> GIVEN DATA:
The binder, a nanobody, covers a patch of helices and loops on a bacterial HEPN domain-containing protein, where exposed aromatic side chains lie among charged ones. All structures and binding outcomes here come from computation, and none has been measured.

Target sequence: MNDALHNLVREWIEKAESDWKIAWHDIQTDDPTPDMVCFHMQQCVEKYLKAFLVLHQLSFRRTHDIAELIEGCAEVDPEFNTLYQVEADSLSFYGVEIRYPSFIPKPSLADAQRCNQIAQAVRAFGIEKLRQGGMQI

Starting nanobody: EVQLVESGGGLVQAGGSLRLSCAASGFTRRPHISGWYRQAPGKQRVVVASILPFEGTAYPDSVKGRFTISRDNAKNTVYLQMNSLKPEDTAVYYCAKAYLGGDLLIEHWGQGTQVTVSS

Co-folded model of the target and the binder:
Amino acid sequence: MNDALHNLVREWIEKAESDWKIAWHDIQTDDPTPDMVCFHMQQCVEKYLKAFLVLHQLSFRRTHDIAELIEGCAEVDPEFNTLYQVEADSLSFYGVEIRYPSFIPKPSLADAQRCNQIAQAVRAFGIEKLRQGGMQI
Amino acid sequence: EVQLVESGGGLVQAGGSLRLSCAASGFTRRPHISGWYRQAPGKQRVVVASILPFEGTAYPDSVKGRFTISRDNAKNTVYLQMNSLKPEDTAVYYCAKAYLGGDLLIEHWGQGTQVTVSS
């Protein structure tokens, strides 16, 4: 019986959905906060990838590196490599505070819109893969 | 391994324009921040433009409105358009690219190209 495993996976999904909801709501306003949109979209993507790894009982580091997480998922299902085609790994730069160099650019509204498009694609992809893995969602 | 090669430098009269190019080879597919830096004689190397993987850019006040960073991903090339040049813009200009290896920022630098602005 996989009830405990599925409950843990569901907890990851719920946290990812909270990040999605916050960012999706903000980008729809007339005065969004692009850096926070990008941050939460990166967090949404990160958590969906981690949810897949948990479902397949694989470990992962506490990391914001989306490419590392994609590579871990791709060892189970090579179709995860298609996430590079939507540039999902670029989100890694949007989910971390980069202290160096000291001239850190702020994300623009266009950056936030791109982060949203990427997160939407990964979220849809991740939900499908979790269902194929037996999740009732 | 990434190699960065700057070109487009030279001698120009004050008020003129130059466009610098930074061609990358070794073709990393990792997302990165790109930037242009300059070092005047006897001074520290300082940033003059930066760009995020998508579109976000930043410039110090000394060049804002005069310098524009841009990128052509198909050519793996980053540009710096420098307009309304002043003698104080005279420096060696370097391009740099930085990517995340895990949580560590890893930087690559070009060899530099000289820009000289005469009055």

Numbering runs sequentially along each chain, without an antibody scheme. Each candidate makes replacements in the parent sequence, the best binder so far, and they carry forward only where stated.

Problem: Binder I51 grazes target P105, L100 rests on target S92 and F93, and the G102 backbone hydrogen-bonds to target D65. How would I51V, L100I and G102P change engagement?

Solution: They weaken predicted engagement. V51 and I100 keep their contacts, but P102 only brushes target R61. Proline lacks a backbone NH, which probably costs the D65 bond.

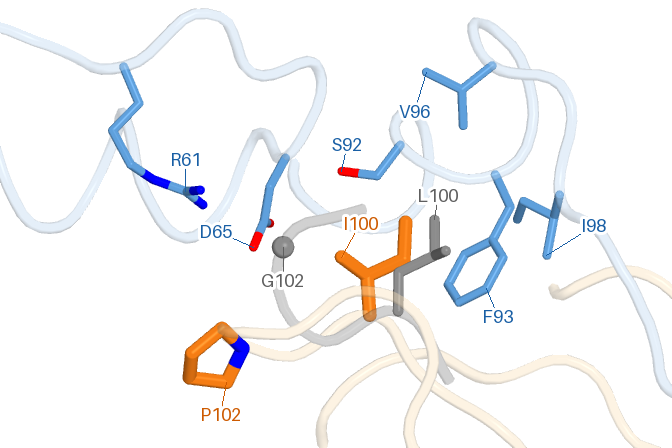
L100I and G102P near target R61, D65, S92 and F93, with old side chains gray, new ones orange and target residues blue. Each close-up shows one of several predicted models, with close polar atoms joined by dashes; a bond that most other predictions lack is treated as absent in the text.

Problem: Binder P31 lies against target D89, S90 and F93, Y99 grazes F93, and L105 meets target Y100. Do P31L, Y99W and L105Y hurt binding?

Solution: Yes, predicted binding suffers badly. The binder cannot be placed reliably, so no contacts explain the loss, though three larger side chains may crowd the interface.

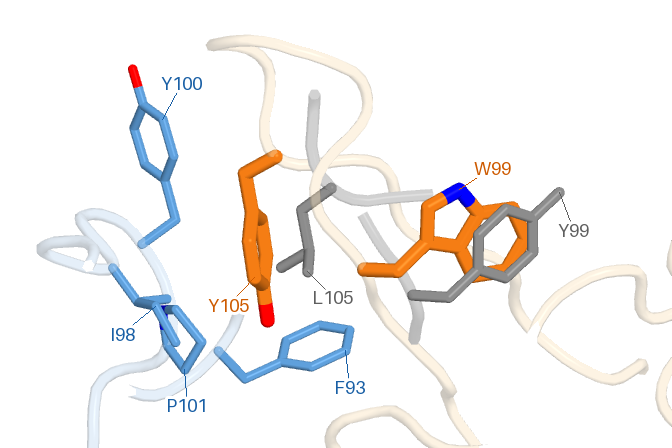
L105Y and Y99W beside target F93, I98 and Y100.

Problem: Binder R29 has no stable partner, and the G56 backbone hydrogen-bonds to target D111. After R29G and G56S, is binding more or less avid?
--
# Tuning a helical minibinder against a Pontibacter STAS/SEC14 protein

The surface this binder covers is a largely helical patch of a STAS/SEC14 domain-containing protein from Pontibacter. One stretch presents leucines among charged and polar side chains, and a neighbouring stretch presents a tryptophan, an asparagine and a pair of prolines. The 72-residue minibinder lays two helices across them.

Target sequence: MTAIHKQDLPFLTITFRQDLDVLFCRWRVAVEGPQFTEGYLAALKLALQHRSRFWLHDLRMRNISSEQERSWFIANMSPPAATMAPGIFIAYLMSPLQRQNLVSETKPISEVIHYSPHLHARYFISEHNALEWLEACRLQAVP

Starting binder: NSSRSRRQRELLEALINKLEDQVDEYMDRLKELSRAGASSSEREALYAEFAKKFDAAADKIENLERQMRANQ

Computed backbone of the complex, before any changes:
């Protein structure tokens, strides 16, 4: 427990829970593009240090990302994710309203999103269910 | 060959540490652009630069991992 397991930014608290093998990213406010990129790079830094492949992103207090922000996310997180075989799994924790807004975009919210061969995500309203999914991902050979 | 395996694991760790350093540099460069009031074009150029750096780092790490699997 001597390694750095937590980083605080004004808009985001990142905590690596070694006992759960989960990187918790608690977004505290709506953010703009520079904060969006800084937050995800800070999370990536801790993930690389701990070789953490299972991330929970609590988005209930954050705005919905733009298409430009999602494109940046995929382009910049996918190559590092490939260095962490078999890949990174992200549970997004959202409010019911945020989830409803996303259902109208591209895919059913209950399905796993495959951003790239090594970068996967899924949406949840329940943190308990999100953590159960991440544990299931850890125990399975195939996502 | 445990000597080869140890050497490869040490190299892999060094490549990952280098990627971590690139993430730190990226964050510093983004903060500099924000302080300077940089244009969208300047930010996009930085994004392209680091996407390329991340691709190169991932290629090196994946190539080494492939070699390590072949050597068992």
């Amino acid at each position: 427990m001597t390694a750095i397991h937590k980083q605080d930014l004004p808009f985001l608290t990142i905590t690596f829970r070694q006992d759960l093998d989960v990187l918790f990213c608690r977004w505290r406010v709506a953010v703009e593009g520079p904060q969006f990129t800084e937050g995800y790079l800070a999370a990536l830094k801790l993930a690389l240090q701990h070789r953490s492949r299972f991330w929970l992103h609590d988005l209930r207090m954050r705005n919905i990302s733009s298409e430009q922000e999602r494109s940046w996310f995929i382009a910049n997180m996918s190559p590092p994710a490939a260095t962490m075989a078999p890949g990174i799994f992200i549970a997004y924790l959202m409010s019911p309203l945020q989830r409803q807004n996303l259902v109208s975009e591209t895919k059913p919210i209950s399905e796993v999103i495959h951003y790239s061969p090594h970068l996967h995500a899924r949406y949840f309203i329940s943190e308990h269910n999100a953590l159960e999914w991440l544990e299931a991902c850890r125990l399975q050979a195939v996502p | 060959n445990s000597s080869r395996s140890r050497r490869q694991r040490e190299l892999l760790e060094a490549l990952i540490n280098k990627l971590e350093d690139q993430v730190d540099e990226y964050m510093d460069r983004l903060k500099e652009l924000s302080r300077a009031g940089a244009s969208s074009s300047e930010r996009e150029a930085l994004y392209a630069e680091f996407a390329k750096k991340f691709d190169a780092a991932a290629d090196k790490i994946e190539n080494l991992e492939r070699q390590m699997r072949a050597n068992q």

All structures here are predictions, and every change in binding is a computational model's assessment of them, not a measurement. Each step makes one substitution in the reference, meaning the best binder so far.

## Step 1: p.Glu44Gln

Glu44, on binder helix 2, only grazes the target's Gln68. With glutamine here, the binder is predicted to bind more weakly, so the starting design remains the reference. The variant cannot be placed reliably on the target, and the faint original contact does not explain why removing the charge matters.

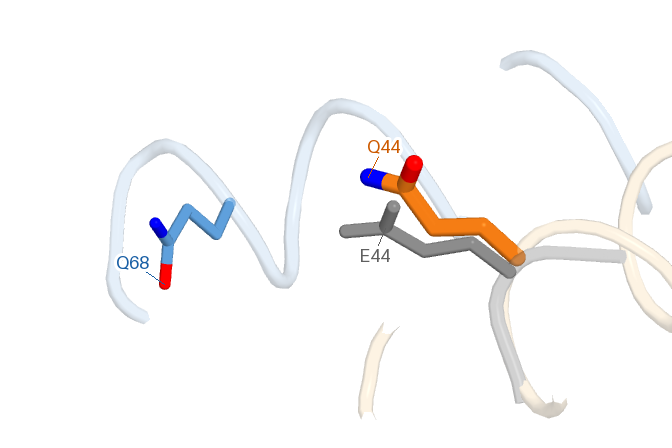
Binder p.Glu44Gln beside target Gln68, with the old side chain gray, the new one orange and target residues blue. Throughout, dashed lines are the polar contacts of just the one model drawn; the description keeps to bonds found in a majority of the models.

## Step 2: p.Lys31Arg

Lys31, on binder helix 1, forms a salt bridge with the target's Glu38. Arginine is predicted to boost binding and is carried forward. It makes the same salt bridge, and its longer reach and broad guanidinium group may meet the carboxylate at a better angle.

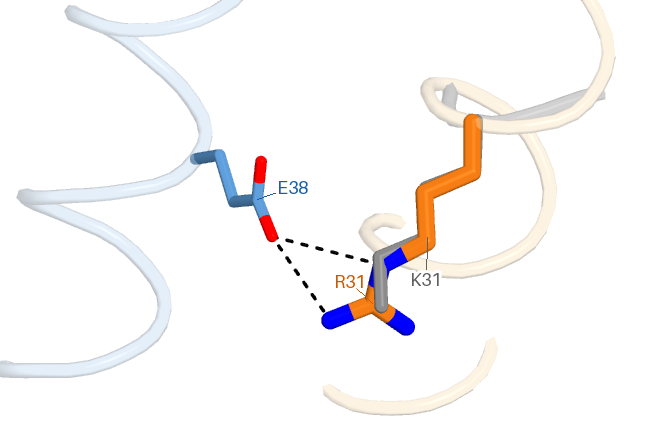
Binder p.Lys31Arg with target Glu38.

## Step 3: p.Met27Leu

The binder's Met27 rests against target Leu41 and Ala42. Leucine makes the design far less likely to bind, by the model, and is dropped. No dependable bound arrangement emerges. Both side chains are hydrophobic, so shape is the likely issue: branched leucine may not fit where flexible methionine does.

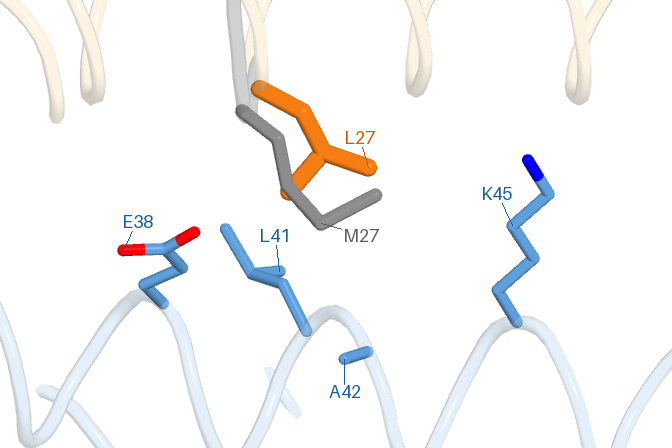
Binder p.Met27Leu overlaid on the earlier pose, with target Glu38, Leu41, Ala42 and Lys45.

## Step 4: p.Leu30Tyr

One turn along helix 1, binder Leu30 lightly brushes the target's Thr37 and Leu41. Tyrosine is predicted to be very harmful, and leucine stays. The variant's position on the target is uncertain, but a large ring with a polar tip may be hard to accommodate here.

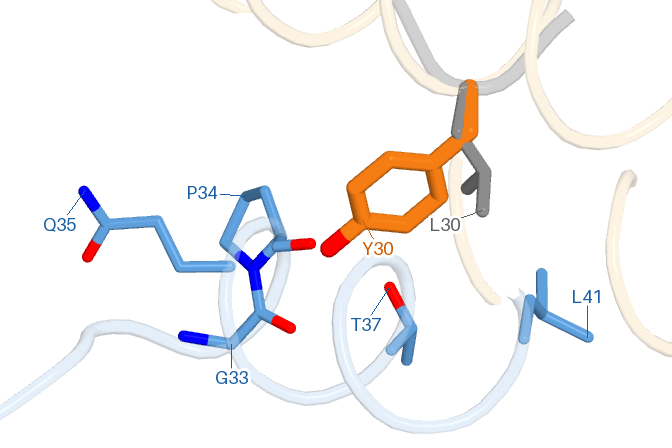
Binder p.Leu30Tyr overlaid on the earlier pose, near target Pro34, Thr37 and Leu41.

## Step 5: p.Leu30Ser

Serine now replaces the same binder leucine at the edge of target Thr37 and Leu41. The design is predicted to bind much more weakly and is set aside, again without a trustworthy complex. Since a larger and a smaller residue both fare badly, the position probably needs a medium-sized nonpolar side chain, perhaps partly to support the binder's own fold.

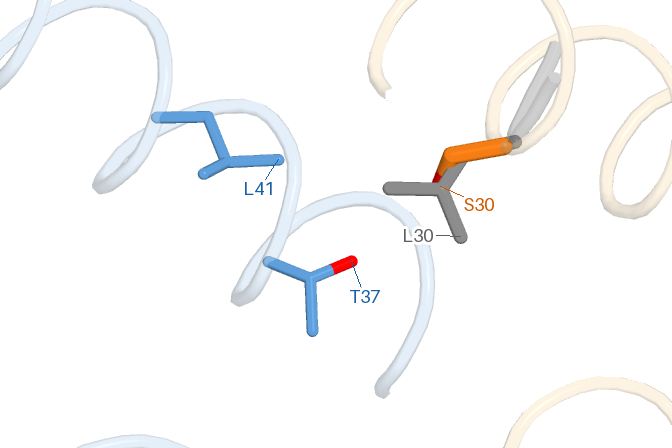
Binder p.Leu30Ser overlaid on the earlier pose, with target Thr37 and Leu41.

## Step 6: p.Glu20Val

> TO DO:
Return each line from the data where the string "Pontibacter" can be found.

> EXERCISE RESULT:
# Tuning a helical minibinder against a Pontibacter STAS/SEC14 protein
The surface this binder covers is a largely helical patch of a STAS/SEC14 domain-containing protein from Pontibacter. One stretch presents leucines among charged and polar side chains, and a neighbouring stretch presents a tryptophan, an asparagine and a pair of prolines. The 72-residue minibinder lays two helices across them.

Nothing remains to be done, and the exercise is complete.